### Try it:
Read through the data and report every line in which the word "grazes" occurs.

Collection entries
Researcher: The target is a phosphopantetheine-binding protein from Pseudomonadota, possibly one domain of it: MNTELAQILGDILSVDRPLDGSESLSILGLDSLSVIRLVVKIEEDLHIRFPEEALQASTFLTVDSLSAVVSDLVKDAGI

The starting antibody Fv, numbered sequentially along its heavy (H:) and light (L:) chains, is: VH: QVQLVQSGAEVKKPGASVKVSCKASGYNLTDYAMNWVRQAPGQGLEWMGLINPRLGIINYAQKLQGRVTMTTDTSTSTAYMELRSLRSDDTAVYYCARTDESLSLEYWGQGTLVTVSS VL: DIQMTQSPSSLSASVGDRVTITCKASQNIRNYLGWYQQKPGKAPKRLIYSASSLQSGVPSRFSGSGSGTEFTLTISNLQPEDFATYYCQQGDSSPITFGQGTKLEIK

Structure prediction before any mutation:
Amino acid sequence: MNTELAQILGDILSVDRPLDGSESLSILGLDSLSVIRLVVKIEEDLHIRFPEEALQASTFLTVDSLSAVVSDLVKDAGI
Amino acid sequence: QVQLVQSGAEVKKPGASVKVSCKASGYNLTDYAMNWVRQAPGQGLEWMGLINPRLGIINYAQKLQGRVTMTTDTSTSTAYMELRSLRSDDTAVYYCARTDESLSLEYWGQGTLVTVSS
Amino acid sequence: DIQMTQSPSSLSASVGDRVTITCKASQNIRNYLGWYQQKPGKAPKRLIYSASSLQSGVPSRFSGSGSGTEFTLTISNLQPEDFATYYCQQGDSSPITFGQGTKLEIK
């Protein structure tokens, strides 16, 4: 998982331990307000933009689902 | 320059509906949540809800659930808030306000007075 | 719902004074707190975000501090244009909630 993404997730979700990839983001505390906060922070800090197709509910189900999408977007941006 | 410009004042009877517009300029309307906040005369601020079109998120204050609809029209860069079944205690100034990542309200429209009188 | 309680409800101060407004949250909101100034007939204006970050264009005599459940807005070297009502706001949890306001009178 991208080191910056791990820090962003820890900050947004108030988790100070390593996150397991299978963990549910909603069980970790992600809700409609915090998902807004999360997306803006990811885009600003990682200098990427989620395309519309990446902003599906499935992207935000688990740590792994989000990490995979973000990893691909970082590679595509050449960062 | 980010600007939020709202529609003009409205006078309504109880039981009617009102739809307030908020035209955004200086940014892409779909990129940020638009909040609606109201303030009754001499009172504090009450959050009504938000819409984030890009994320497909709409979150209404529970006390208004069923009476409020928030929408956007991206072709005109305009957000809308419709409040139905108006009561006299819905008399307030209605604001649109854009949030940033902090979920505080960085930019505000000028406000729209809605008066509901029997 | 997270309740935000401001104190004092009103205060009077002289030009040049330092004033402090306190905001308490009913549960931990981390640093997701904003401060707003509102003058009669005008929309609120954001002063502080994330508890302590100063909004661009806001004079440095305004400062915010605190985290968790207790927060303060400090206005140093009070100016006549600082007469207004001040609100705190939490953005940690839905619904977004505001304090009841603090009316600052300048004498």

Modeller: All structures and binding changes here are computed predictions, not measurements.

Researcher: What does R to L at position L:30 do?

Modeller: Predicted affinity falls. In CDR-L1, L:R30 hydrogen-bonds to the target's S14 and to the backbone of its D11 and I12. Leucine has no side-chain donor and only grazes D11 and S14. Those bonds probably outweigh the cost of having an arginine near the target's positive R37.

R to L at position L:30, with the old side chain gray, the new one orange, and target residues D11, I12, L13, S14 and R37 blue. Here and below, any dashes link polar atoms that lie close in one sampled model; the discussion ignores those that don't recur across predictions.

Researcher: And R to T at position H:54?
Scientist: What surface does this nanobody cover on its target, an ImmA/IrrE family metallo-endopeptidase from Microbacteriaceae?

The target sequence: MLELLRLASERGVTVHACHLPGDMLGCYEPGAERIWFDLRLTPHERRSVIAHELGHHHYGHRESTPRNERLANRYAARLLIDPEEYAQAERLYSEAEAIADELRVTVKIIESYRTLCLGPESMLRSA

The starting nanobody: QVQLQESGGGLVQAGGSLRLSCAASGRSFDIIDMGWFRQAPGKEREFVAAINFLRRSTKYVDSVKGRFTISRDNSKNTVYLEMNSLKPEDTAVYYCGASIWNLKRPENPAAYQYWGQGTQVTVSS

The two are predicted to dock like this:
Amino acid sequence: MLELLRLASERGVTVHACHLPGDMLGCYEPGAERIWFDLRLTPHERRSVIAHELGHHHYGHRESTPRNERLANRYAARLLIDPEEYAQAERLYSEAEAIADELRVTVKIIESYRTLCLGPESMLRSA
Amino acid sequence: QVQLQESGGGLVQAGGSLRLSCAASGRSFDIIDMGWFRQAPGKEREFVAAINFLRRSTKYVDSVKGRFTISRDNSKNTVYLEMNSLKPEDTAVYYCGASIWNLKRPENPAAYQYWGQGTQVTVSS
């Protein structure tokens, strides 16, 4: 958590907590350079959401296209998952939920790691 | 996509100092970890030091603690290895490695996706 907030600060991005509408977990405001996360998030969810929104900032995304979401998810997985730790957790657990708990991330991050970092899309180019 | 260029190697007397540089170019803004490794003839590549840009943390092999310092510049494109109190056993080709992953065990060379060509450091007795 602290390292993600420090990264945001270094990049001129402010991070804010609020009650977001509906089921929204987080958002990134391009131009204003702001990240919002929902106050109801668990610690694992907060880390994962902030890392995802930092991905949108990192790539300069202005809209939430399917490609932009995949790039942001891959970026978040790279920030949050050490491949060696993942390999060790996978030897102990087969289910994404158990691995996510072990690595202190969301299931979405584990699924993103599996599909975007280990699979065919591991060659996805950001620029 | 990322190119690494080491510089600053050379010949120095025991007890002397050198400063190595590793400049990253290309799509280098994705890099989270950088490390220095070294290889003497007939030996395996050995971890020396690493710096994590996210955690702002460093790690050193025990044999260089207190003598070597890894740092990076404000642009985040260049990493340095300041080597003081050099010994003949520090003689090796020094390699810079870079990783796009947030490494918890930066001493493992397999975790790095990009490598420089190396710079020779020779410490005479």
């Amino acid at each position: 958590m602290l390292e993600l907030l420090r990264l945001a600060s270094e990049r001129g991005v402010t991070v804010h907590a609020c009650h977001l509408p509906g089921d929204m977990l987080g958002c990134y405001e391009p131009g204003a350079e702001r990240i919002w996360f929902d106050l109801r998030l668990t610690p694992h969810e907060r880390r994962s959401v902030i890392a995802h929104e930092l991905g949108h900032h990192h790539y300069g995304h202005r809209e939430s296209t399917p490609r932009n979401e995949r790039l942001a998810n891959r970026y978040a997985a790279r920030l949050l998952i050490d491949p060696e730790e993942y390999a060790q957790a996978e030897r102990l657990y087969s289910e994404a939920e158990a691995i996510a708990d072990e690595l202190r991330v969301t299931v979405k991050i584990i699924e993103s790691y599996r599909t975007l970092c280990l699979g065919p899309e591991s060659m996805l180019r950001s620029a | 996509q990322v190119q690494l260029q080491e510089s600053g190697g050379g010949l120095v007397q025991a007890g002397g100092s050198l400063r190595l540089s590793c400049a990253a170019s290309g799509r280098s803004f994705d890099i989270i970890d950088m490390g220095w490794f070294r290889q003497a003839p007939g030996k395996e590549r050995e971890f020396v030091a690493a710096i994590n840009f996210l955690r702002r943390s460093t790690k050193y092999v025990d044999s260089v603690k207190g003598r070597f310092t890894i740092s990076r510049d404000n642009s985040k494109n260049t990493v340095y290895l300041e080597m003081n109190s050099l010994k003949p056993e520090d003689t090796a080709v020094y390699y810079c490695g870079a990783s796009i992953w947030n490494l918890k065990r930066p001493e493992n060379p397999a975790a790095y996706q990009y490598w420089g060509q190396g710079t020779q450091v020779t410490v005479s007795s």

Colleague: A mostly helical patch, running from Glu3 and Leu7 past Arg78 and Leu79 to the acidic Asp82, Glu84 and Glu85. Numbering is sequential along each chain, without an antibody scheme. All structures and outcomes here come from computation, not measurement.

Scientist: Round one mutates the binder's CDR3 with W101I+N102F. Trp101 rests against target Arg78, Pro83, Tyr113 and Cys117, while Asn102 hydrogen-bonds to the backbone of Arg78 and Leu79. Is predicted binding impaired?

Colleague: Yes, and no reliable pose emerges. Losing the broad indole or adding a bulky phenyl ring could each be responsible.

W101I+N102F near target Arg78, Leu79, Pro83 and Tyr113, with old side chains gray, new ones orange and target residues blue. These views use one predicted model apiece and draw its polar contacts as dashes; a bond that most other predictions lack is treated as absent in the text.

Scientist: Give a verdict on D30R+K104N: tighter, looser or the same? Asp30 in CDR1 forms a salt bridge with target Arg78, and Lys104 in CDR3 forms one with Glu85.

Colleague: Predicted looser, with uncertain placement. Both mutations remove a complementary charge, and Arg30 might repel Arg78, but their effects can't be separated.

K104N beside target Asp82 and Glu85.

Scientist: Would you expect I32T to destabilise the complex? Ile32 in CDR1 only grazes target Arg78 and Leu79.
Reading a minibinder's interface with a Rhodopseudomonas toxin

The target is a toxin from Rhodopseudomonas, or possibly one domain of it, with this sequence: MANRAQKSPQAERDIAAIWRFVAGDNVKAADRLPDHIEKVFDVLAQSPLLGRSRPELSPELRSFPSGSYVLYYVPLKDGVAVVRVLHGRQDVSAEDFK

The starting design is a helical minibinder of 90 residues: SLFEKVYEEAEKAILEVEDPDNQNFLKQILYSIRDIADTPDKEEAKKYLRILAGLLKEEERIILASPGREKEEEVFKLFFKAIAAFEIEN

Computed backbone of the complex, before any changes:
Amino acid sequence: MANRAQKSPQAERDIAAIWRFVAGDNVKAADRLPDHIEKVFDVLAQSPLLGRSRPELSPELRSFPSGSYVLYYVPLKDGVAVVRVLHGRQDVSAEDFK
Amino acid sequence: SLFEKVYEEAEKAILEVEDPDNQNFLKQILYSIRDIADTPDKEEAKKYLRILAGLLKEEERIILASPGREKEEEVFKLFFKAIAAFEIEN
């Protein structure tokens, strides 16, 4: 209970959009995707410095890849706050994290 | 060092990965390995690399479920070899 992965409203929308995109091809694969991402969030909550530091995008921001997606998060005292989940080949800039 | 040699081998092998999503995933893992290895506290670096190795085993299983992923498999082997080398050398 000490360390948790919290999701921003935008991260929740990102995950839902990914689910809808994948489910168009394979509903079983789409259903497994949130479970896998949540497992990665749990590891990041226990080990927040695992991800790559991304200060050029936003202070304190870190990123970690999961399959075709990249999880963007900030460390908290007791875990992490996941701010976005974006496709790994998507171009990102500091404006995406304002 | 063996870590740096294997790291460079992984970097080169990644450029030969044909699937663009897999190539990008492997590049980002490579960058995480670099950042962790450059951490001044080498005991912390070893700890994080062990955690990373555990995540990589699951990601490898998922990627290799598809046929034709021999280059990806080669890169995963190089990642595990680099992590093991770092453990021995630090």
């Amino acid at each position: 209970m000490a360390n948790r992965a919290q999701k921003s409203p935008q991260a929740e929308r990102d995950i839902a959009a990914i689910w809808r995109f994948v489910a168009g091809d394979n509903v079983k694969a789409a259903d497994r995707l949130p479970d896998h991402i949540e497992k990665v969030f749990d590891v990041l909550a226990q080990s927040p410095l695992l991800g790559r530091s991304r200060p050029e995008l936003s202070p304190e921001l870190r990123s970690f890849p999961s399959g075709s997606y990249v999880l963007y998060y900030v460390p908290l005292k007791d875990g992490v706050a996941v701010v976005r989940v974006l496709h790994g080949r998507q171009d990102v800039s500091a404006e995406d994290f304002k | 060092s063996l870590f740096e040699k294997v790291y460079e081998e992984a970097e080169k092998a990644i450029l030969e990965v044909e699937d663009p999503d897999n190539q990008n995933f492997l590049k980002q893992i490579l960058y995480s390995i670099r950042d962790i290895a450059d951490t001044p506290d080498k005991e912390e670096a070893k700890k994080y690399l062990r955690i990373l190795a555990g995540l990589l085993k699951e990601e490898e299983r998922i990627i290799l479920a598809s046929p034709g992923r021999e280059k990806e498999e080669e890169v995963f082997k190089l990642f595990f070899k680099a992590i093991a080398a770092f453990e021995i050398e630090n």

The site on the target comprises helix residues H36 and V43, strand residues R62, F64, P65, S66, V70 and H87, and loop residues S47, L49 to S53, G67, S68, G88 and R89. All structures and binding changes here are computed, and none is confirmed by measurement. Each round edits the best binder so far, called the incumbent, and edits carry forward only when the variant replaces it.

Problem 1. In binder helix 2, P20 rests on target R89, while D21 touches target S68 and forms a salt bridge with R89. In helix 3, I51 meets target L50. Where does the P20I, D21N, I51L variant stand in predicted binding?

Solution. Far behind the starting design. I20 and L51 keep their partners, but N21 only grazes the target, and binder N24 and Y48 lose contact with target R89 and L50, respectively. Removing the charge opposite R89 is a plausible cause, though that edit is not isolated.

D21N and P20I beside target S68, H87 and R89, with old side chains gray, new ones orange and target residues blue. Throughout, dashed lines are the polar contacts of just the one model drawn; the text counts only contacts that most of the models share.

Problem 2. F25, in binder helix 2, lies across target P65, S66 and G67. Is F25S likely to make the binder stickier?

### The completed task:
Modeller: Predicted affinity falls. In CDR-L1, L:R30 hydrogen-bonds to the target's S14 and to the backbone of its D11 and I12. Leucine has no side-chain donor and only grazes D11 and S14. Those bonds probably outweigh the cost of having an arginine near the target's positive R37.
Scientist: Would you expect I32T to destabilise the complex? Ile32 in CDR1 only grazes target Arg78 and Leu79.
Solution. Far behind the starting design. I20 and L51 keep their partners, but N21 only grazes the target, and binder N24 and Y48 lose contact with target R89 and L50, respectively. Removing the charge opposite R89 is a plausible cause, though that edit is not isolated.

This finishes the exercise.